6. Geopolitical Stakes: Territory, Sovereignty, and the “Keep-Out Zone”
The contest to deploy a nuclear reactor is not only about technology it is about who gets to write the rules of lunar settlement. NASA acting chief Sean Duffy has cautioned that the first country to put in a reactor would “declare a keep-out zone which would severely preclude the United States from having a planned Artemis presence unless they get there first.” With China and Russia working on a joint reactor by the mid-2030s, and the U.S. aiming for 2029, the interest is piqued. Everybody wants to be first, because nobody has any laws or treaties governing the colonisation of the moon, notes Nottingham Trent University astrophysicist Ian Whittaker. Energy infrastructure might become the foundation for territorial claims, particularly around the lunar south pole, where sunlight and water ice are most readily available.
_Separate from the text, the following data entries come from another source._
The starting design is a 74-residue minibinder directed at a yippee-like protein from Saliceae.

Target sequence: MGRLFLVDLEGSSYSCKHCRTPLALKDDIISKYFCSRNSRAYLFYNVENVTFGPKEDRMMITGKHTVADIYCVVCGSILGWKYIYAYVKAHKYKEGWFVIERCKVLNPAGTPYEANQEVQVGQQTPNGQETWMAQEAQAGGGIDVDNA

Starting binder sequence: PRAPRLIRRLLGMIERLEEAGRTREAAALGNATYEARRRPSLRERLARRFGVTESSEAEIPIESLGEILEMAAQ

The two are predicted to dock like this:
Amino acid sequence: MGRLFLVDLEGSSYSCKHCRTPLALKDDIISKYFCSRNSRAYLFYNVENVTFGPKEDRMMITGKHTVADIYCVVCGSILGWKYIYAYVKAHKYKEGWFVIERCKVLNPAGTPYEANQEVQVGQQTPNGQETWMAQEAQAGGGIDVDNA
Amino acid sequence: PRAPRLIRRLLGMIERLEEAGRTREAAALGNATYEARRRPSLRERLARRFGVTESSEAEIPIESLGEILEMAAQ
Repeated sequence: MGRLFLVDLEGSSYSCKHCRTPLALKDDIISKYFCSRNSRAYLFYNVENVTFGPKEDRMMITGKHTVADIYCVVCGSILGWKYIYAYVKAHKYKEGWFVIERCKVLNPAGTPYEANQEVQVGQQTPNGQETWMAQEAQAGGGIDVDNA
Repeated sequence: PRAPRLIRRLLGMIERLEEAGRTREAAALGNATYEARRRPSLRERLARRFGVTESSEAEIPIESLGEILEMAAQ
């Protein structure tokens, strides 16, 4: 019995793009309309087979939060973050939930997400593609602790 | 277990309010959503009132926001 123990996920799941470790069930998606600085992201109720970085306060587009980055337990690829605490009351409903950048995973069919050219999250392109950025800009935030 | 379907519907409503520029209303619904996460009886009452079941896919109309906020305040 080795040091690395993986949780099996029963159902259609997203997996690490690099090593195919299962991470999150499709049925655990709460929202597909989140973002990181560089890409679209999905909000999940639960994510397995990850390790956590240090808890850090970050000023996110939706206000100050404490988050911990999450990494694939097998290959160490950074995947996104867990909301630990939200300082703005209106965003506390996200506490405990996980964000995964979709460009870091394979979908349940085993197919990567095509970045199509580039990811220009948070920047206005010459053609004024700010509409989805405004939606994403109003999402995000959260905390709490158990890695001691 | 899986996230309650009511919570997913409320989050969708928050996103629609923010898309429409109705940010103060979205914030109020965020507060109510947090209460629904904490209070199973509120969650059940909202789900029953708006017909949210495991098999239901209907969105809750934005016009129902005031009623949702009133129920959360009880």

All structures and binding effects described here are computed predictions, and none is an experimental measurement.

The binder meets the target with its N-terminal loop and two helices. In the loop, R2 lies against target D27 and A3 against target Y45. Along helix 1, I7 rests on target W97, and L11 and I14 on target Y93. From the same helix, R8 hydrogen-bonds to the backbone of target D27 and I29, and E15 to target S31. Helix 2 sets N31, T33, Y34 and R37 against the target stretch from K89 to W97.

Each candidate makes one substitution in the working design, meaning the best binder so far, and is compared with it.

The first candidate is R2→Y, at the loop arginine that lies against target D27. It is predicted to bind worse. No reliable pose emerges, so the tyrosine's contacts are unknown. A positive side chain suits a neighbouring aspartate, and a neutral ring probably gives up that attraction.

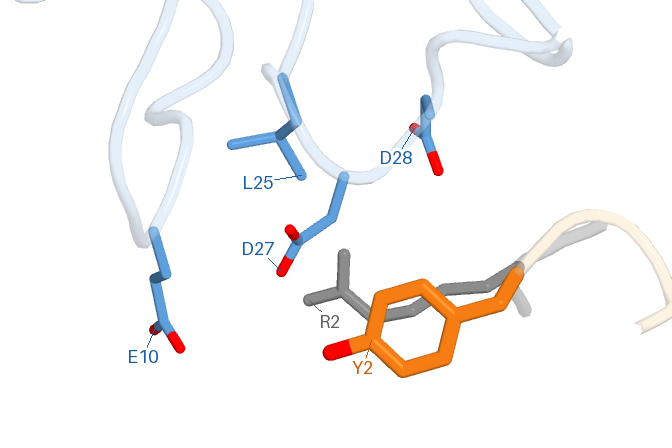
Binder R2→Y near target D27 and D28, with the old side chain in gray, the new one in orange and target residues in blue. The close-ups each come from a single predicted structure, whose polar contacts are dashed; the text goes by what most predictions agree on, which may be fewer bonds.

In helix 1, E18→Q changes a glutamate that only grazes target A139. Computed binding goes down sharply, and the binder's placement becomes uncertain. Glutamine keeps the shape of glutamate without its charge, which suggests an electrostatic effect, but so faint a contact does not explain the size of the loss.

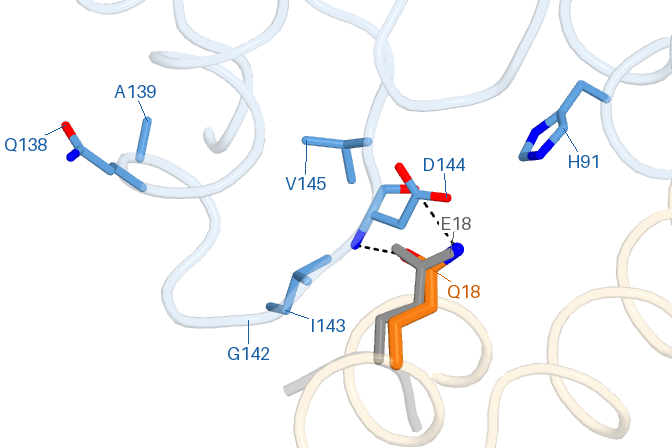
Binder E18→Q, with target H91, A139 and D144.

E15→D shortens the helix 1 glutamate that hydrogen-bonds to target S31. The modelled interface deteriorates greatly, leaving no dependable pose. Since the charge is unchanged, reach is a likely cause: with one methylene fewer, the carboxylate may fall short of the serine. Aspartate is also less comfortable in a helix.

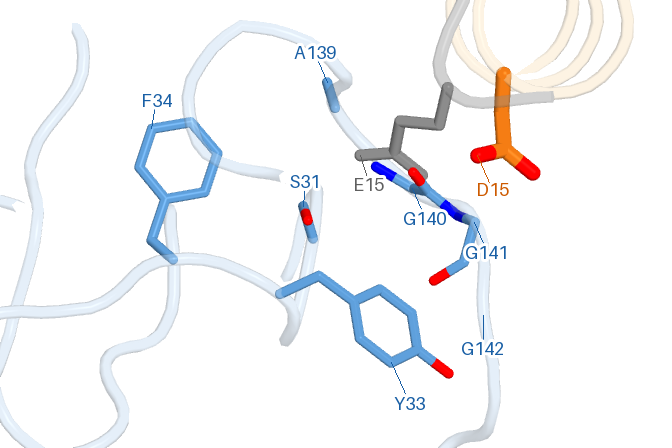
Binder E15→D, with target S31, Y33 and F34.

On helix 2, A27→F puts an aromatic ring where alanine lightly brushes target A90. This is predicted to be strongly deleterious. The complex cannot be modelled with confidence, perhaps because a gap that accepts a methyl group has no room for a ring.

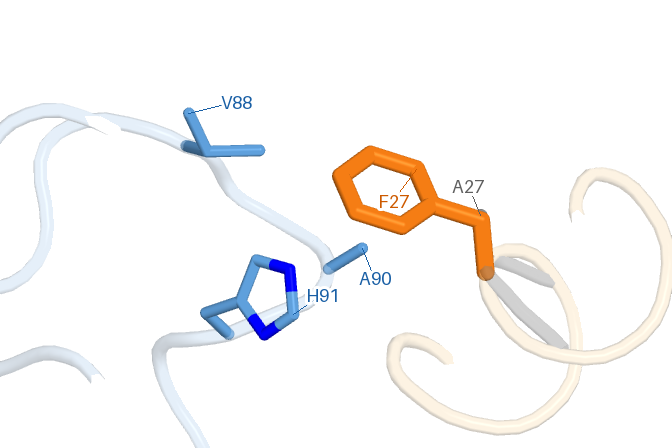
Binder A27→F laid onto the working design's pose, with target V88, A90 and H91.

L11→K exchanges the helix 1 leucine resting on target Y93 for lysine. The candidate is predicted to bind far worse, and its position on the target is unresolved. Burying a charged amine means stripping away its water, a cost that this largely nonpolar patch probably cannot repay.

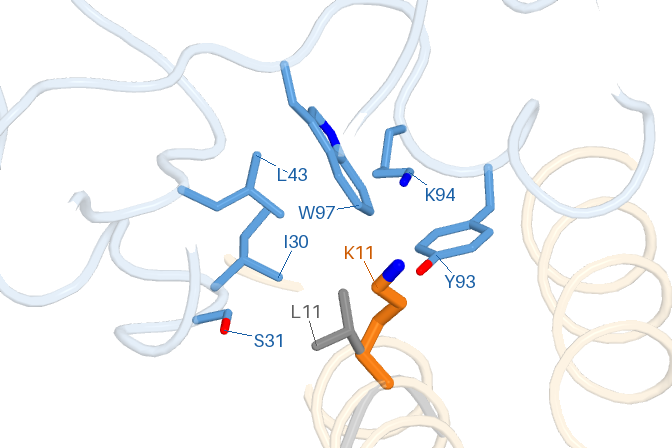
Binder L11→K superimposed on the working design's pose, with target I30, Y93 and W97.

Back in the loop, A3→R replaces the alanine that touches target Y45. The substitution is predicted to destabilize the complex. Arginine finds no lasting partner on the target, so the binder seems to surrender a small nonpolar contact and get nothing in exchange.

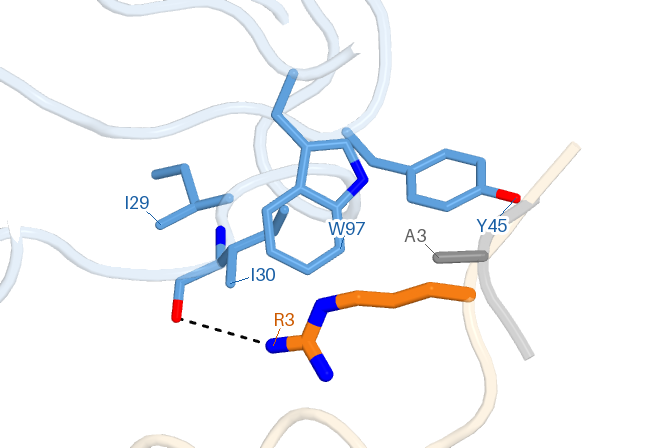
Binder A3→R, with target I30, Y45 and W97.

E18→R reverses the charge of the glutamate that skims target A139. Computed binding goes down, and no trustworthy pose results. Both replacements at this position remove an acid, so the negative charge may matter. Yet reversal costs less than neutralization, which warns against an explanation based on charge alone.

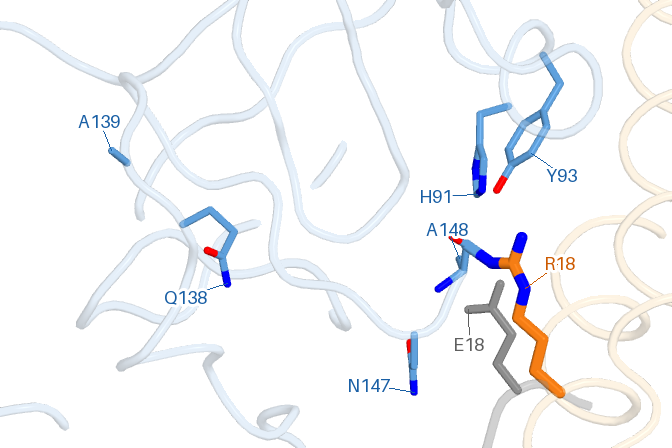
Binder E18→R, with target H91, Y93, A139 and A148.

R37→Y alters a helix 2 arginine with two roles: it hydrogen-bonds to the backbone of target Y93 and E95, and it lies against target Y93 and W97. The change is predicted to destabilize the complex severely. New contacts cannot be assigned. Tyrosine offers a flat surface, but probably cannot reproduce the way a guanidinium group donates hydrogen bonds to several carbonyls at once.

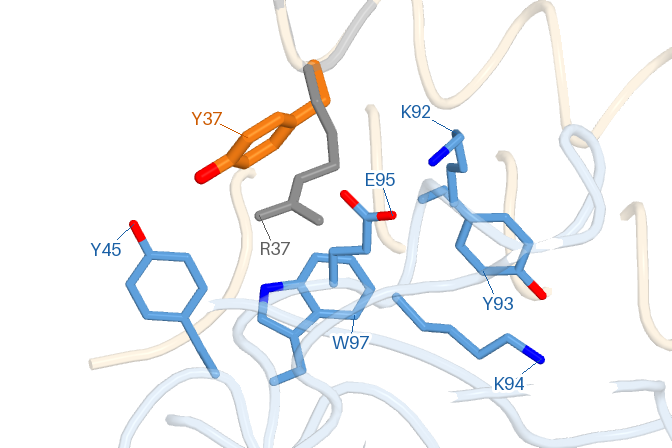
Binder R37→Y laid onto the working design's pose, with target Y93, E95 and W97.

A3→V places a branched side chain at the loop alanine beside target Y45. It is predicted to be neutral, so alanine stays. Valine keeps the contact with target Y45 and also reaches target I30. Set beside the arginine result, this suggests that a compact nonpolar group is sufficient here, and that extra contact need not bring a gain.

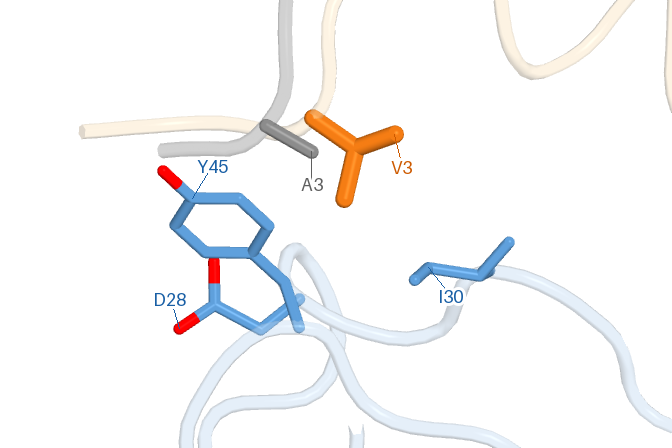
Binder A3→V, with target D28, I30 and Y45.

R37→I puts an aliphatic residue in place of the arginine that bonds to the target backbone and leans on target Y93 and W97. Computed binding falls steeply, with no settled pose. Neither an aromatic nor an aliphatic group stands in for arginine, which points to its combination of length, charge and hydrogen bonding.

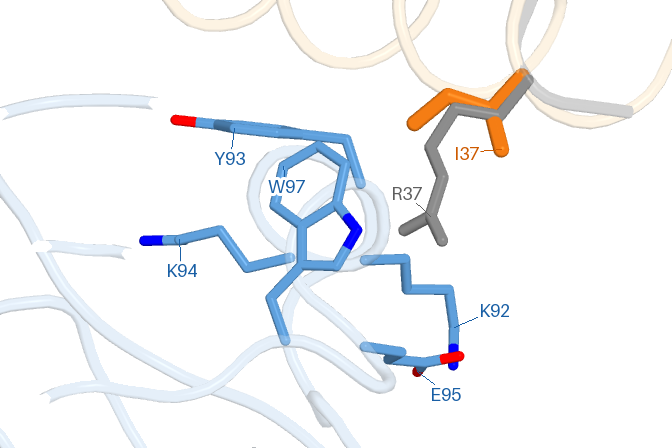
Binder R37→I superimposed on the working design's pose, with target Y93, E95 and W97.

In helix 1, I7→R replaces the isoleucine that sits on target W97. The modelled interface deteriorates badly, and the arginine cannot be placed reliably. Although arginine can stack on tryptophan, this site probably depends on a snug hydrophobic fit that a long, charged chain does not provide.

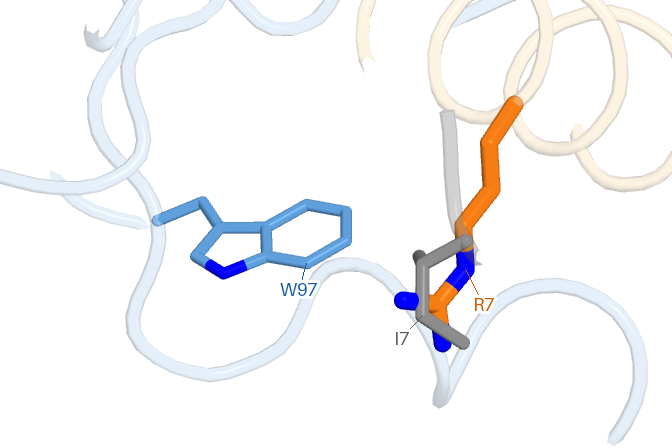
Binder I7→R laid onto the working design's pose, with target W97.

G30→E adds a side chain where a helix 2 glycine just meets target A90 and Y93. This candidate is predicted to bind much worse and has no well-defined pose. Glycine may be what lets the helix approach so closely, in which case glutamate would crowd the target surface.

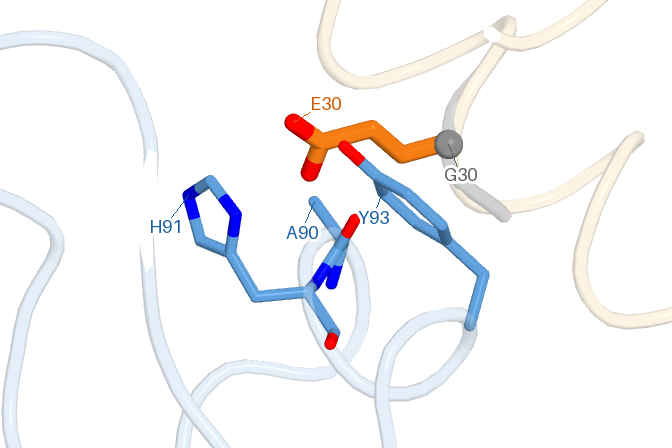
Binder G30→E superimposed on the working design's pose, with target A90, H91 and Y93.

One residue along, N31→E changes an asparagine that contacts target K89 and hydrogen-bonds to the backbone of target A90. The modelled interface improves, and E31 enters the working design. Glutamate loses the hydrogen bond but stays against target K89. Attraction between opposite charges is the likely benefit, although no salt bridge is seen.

7. Safety Protocols and International Cooperation
Regardless of the competitive posturing, safety is a global concern. Both international and U.S. regulations, like those for the United Nations Office for Outer Space Affairs, highlight the importance of strong safety controls, such as reactor shutdown mechanisms, end-of-life dealing, and accident resiliency. The microreactors themselves are not that difficult and fast to construct, opines Carlo Carrelli, nuclear energy specialist, but “we would only use a system if that system is safe in all phases of its life cycle.”

The expectation among many scientists is that the spirit of international cooperation of the International Space Station could be applied someday to lunar nuclear facilities, though today’s geopolitical tensions make such cooperation unlikely. The technical problems are daunting, but the reward is obvious: the first country to dominate lunar nuclear energy will determine the terms of humanity’s next giant stride.